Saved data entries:
━━━━━━
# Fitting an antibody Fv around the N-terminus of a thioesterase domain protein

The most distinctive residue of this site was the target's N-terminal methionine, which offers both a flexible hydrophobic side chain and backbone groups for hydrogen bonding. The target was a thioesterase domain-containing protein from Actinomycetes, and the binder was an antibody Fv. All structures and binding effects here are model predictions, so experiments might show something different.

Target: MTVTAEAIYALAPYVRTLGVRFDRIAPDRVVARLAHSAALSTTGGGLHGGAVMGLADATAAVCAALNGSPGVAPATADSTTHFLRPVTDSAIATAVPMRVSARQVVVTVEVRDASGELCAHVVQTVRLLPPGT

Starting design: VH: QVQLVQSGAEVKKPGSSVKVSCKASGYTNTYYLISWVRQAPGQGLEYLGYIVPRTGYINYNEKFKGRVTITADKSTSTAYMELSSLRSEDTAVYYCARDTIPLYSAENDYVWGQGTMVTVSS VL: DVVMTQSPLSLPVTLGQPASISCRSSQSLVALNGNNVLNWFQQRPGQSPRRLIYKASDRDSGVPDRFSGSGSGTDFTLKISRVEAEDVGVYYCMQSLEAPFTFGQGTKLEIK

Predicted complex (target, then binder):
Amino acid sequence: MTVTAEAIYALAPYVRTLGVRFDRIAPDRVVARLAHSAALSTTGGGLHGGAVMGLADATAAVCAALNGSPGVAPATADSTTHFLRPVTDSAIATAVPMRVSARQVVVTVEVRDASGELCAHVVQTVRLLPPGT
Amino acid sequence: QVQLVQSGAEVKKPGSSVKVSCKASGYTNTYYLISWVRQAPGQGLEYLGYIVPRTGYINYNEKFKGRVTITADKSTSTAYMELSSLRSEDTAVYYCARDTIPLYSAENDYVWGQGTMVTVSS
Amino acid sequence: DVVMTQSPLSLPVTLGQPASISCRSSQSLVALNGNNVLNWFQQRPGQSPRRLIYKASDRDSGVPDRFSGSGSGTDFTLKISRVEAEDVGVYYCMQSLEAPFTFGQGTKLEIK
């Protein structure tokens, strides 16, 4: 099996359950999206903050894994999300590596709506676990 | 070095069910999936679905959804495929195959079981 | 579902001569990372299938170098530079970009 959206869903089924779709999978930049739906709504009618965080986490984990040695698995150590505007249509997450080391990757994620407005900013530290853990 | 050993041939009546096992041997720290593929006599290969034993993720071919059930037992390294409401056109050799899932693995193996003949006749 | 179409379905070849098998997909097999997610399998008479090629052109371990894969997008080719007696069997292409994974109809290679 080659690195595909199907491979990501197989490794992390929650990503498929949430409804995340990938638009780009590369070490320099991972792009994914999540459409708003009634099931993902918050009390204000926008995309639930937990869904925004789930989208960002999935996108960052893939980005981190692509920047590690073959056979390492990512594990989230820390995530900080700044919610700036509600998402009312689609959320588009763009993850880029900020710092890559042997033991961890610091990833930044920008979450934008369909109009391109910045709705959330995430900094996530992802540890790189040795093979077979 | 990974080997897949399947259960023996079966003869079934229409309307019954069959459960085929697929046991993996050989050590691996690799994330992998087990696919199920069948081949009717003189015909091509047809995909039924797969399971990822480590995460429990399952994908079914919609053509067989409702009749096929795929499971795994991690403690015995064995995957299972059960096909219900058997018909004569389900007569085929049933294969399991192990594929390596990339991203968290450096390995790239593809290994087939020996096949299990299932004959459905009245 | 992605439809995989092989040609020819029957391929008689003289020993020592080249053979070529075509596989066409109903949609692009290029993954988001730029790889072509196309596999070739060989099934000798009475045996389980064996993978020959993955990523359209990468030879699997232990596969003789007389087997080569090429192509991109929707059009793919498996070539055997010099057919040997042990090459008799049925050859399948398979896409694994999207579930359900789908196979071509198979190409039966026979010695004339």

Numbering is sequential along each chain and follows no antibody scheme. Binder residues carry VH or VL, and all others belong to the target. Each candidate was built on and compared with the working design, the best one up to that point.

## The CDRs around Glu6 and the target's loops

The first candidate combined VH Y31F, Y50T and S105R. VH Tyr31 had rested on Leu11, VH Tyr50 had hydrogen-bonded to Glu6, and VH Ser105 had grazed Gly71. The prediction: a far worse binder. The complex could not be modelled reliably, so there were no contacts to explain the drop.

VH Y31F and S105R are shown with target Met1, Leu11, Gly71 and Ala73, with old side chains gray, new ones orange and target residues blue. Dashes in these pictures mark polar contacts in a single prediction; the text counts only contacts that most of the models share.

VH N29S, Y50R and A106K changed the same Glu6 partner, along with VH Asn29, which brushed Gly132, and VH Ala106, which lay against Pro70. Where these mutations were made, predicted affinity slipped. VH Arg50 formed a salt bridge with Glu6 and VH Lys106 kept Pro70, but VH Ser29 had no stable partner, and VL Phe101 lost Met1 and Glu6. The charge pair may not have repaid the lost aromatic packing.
━━━━━━
> **Task requirements**:
Your answer must be a copy of every line in the data above that holds the string "QVQLVQSGAEVKKPGSSVKVSCKASGYTNTYYLISWVRQAPGQGLEYLGYIVPRTGYINYNEKFKGRVTITADKSTSTAYMELSSLRSEDTAVYYCARDTIPLYSAENDYVWGQGTMVTVSS".

> **Worked solution**:
Starting design: VH: QVQLVQSGAEVKKPGSSVKVSCKASGYTNTYYLISWVRQAPGQGLEYLGYIVPRTGYINYNEKFKGRVTITADKSTSTAYMELSSLRSEDTAVYYCARDTIPLYSAENDYVWGQGTMVTVSS VL: DVVMTQSPLSLPVTLGQPASISCRSSQSLVALNGNNVLNWFQQRPGQSPRRLIYKASDRDSGVPDRFSGSGSGTDFTLKISRVEAEDVGVYYCMQSLEAPFTFGQGTKLEIK
Amino acid sequence: QVQLVQSGAEVKKPGSSVKVSCKASGYTNTYYLISWVRQAPGQGLEYLGYIVPRTGYINYNEKFKGRVTITADKSTSTAYMELSSLRSEDTAVYYCARDTIPLYSAENDYVWGQGTMVTVSS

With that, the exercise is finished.